### What you will do
In this exercise, print only the lines of the records below from the one with "K54I+G108L, in round" through the one with "K54I near target W15, P19, Q27 and Q73.", inclusive. Pictures are not part of the copy.

*** Opening Records for the exercise ***

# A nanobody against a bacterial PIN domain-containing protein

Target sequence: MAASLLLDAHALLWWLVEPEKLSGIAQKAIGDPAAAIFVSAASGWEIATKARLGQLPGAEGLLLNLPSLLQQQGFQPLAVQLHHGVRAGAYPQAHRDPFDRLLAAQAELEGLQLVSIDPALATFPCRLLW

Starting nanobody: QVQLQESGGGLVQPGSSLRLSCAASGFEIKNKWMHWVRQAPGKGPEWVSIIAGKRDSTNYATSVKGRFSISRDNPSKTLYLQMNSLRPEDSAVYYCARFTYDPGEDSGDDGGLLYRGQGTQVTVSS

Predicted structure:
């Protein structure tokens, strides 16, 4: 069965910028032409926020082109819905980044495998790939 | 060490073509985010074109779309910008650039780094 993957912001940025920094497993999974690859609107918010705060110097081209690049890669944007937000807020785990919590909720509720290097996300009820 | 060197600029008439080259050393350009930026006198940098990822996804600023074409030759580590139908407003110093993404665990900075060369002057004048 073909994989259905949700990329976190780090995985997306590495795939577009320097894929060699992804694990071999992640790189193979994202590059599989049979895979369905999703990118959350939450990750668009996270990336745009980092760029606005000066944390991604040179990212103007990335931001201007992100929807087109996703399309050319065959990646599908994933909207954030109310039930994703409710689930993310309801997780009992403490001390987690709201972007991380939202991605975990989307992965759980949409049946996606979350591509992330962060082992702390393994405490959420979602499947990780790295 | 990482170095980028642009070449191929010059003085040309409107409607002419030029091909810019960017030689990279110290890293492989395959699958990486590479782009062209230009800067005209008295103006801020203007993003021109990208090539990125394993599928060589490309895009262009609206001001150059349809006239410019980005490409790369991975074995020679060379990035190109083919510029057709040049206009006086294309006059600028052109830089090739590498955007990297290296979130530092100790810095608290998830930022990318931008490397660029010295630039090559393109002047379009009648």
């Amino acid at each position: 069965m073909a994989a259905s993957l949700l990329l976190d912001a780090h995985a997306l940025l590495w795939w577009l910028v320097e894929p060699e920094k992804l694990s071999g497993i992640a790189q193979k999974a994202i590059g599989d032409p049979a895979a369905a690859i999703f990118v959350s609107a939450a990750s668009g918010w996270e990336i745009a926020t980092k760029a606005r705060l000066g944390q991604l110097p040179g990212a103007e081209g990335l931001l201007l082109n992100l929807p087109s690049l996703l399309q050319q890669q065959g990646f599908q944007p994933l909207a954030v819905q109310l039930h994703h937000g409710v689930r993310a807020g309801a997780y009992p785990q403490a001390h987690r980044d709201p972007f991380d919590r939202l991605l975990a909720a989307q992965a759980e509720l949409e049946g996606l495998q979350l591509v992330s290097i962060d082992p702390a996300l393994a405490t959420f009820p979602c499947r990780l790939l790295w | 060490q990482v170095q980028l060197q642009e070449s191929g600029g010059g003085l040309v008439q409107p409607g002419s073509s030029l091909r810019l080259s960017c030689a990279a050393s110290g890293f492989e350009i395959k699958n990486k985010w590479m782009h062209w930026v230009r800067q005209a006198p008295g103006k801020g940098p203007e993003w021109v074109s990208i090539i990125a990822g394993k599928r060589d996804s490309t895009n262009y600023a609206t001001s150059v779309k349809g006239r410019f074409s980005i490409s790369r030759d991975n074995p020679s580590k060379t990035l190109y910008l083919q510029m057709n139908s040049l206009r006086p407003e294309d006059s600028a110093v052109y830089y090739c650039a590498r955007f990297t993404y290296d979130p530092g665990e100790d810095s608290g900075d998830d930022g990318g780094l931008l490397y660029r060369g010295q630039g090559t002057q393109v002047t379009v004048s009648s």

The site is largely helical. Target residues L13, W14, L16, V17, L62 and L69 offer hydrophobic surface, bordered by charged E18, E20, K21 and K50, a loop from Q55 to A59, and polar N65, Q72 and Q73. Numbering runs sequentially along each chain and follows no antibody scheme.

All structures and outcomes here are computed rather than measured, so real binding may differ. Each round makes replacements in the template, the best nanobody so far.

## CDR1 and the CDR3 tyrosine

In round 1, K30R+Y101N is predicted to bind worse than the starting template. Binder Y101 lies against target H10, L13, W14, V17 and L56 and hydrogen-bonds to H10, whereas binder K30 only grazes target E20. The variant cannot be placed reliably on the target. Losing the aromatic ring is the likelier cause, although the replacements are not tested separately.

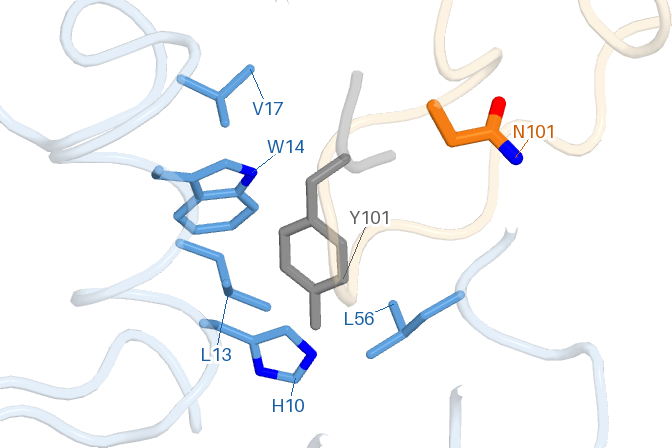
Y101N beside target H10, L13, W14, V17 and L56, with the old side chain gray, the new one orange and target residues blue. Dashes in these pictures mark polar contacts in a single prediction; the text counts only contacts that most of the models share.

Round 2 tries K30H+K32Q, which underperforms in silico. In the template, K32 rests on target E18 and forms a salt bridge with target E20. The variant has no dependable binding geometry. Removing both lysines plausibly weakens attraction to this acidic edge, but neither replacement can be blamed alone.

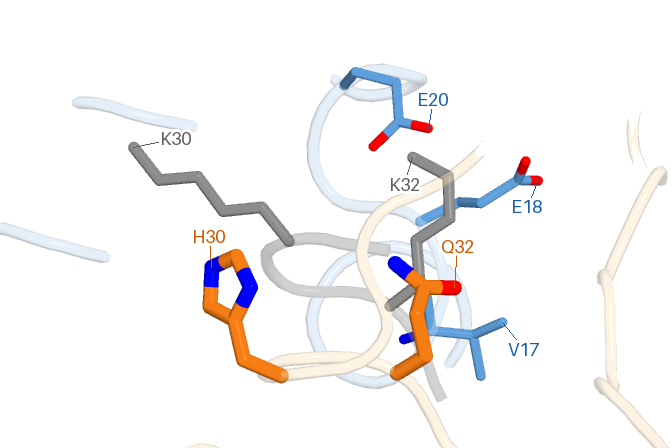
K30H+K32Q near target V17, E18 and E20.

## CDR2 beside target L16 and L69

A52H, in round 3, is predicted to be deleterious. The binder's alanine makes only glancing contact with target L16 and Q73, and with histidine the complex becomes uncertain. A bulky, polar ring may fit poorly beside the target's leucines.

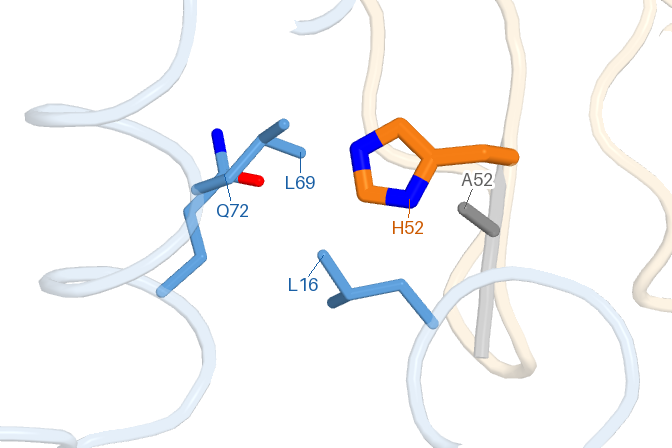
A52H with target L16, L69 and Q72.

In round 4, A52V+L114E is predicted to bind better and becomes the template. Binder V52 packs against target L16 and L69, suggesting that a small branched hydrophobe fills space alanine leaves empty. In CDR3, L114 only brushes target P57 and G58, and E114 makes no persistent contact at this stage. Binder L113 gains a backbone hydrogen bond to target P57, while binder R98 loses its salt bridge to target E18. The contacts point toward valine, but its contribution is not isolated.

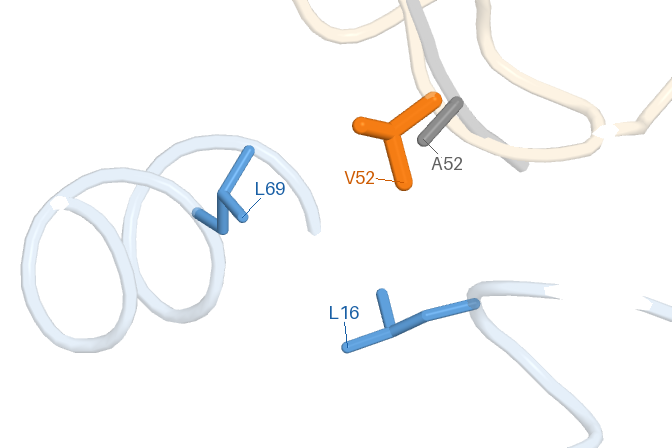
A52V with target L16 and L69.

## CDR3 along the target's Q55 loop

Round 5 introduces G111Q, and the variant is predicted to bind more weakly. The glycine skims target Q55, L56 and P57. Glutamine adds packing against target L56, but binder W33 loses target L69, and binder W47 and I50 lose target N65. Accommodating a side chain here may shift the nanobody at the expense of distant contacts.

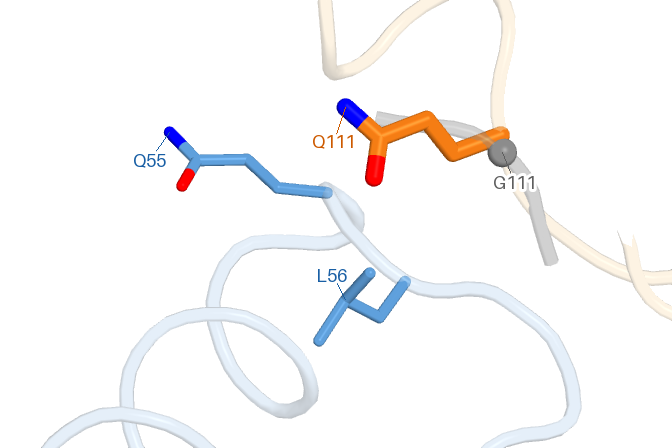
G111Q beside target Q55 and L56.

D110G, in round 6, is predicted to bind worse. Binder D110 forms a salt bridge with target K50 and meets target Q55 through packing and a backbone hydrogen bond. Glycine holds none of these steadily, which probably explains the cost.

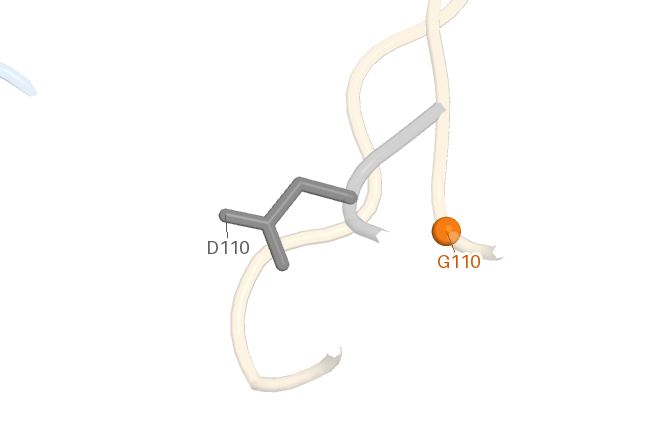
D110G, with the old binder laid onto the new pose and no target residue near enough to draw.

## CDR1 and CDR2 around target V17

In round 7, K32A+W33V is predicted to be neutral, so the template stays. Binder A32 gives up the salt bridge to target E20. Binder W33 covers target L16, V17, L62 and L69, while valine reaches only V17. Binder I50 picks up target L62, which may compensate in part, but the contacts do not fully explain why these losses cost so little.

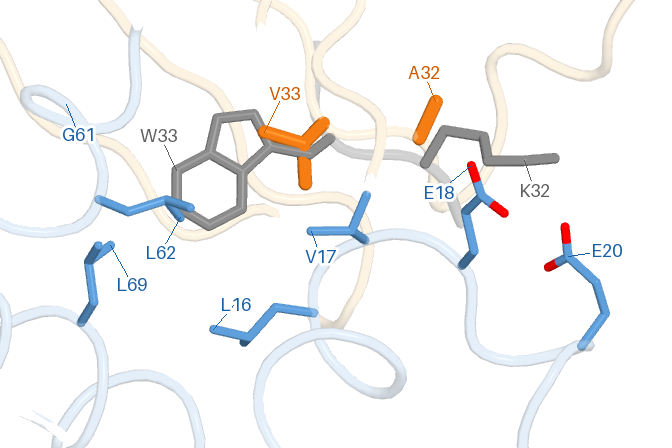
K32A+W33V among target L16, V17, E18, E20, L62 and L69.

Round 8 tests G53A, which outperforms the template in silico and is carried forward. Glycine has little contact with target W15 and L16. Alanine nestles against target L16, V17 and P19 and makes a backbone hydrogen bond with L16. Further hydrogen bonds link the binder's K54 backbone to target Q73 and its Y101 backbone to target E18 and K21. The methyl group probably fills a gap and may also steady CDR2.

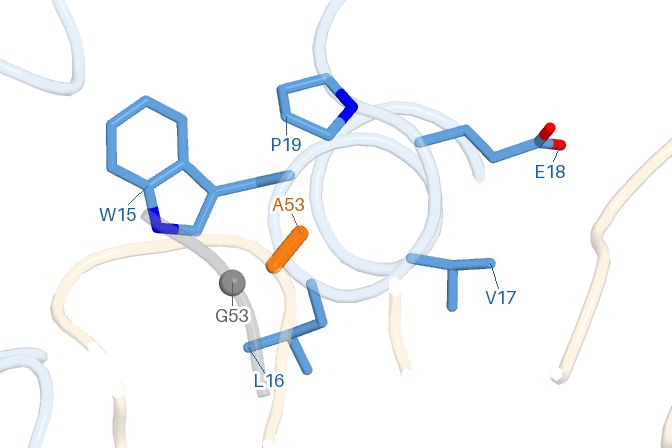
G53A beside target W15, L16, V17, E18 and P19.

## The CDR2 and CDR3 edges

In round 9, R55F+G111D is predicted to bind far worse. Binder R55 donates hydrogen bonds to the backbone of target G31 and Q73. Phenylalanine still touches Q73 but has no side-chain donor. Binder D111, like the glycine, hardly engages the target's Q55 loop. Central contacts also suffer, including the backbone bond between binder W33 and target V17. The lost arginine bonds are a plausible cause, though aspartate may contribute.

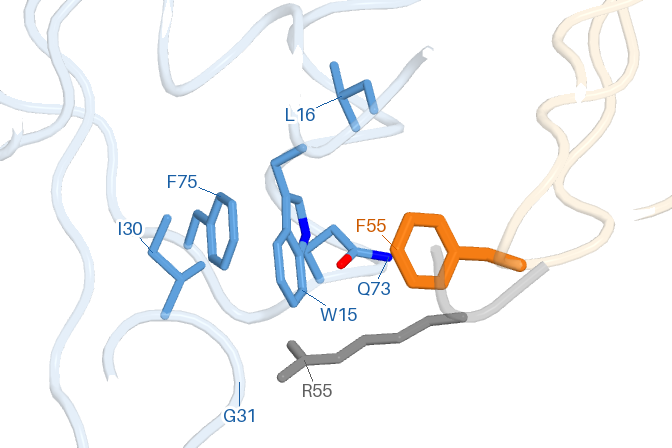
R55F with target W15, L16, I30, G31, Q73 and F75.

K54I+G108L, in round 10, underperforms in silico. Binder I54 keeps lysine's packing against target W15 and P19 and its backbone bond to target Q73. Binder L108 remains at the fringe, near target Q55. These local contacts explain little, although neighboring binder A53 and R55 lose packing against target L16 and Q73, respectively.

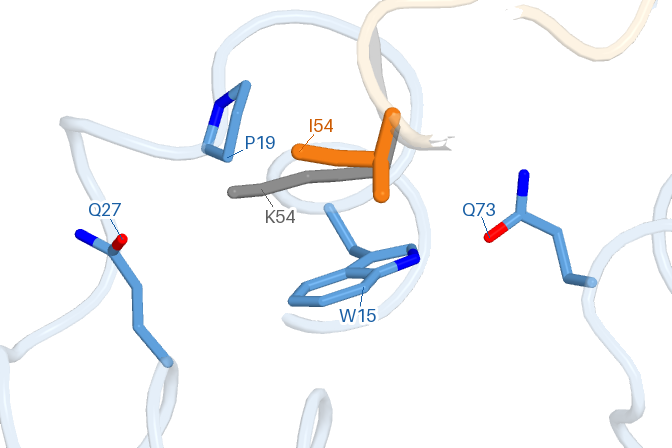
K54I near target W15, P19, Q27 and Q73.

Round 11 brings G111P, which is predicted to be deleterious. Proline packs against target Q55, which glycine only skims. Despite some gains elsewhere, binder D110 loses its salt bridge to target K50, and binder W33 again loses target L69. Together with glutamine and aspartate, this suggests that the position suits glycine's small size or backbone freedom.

*** Closing Records for the exercise ***

### Result of this task
K54I+G108L, in round 10, underperforms in silico. Binder I54 keeps lysine's packing against target W15 and P19 and its backbone bond to target Q73. Binder L108 remains at the fringe, near target Q55. These local contacts explain little, although neighboring binder A53 and R55 lose packing against target L16 and Q73, respectively.

K54I near target W15, P19, Q27 and Q73.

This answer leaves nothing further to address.